**THE PROBLEM:** Find the line that contains "S90T overlaid on" in the entries below. Output it and each later line exactly, and nothing else.

(Items listed in a dataset)
○ ○ ○ ○
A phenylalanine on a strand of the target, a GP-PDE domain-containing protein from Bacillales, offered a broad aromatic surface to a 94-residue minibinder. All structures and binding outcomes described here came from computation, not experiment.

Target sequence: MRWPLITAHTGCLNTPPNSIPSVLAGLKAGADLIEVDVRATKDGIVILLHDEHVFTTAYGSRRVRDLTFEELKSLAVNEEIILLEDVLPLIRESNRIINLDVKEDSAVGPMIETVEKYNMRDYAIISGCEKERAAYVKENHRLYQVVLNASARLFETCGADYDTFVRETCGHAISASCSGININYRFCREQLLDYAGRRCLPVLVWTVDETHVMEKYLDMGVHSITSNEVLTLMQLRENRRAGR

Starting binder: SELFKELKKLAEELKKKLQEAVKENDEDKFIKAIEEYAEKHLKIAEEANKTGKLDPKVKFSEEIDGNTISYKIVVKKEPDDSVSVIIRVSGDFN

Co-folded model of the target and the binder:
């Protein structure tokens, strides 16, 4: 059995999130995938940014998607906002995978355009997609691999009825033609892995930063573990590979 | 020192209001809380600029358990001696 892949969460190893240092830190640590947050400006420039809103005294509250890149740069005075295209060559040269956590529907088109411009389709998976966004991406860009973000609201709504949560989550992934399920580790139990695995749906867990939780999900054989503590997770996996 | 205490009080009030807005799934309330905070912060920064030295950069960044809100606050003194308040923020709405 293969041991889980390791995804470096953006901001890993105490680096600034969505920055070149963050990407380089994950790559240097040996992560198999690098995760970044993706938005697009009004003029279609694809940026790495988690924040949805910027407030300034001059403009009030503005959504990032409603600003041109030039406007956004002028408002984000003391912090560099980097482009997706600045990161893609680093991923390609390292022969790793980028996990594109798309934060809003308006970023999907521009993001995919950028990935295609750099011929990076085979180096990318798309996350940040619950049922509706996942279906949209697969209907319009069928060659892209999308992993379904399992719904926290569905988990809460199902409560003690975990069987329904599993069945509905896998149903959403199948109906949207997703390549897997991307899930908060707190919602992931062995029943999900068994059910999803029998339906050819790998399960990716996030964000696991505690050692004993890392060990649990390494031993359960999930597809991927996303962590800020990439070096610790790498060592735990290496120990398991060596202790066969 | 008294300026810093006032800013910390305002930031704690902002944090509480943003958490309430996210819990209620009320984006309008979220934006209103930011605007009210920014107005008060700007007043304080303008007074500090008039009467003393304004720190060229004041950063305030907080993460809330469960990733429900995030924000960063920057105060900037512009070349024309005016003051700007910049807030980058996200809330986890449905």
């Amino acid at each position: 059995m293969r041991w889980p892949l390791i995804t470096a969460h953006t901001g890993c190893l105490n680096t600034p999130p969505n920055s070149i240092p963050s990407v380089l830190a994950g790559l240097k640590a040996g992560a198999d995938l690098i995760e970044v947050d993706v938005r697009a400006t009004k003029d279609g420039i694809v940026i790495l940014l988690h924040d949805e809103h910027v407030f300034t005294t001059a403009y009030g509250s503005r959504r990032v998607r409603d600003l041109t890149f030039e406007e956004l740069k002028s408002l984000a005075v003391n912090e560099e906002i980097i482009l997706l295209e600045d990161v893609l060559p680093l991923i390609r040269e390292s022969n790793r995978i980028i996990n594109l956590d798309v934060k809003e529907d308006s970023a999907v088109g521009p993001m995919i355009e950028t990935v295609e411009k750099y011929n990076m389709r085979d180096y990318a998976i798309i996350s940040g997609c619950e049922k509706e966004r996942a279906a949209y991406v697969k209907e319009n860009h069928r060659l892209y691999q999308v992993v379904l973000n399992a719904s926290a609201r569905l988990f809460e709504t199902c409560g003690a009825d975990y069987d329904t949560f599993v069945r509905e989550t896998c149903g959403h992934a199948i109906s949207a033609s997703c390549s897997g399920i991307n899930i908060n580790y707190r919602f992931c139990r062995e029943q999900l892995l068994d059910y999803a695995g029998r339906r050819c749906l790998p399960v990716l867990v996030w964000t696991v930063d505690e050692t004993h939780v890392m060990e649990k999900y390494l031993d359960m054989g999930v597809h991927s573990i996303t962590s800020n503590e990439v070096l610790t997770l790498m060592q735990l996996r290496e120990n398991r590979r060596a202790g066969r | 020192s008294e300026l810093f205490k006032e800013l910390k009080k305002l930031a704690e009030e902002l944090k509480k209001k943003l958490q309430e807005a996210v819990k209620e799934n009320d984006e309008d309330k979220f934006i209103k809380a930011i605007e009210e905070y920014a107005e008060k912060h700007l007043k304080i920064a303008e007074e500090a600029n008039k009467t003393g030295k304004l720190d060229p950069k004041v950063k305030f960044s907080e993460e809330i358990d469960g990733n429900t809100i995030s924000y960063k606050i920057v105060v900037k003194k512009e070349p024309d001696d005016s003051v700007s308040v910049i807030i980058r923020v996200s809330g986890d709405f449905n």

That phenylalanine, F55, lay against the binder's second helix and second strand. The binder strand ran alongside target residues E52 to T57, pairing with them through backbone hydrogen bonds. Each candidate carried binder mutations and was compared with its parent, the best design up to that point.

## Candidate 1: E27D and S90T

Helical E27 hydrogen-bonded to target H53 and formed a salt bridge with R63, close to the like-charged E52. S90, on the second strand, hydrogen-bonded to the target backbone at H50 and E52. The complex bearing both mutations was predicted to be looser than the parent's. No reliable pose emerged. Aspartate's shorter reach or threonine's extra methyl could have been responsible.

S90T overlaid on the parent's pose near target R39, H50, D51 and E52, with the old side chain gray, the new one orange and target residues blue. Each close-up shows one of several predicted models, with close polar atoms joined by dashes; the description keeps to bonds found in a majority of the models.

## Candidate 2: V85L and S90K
○ ○ ○ ○
**ANSWER AREA:**
S90T overlaid on the parent's pose near target R39, H50, D51 and E52, with the old side chain gray, the new one orange and target residues blue. Each close-up shows one of several predicted models, with close polar atoms joined by dashes; the description keeps to bonds found in a majority of the models.

## Candidate 2: V85L and S90K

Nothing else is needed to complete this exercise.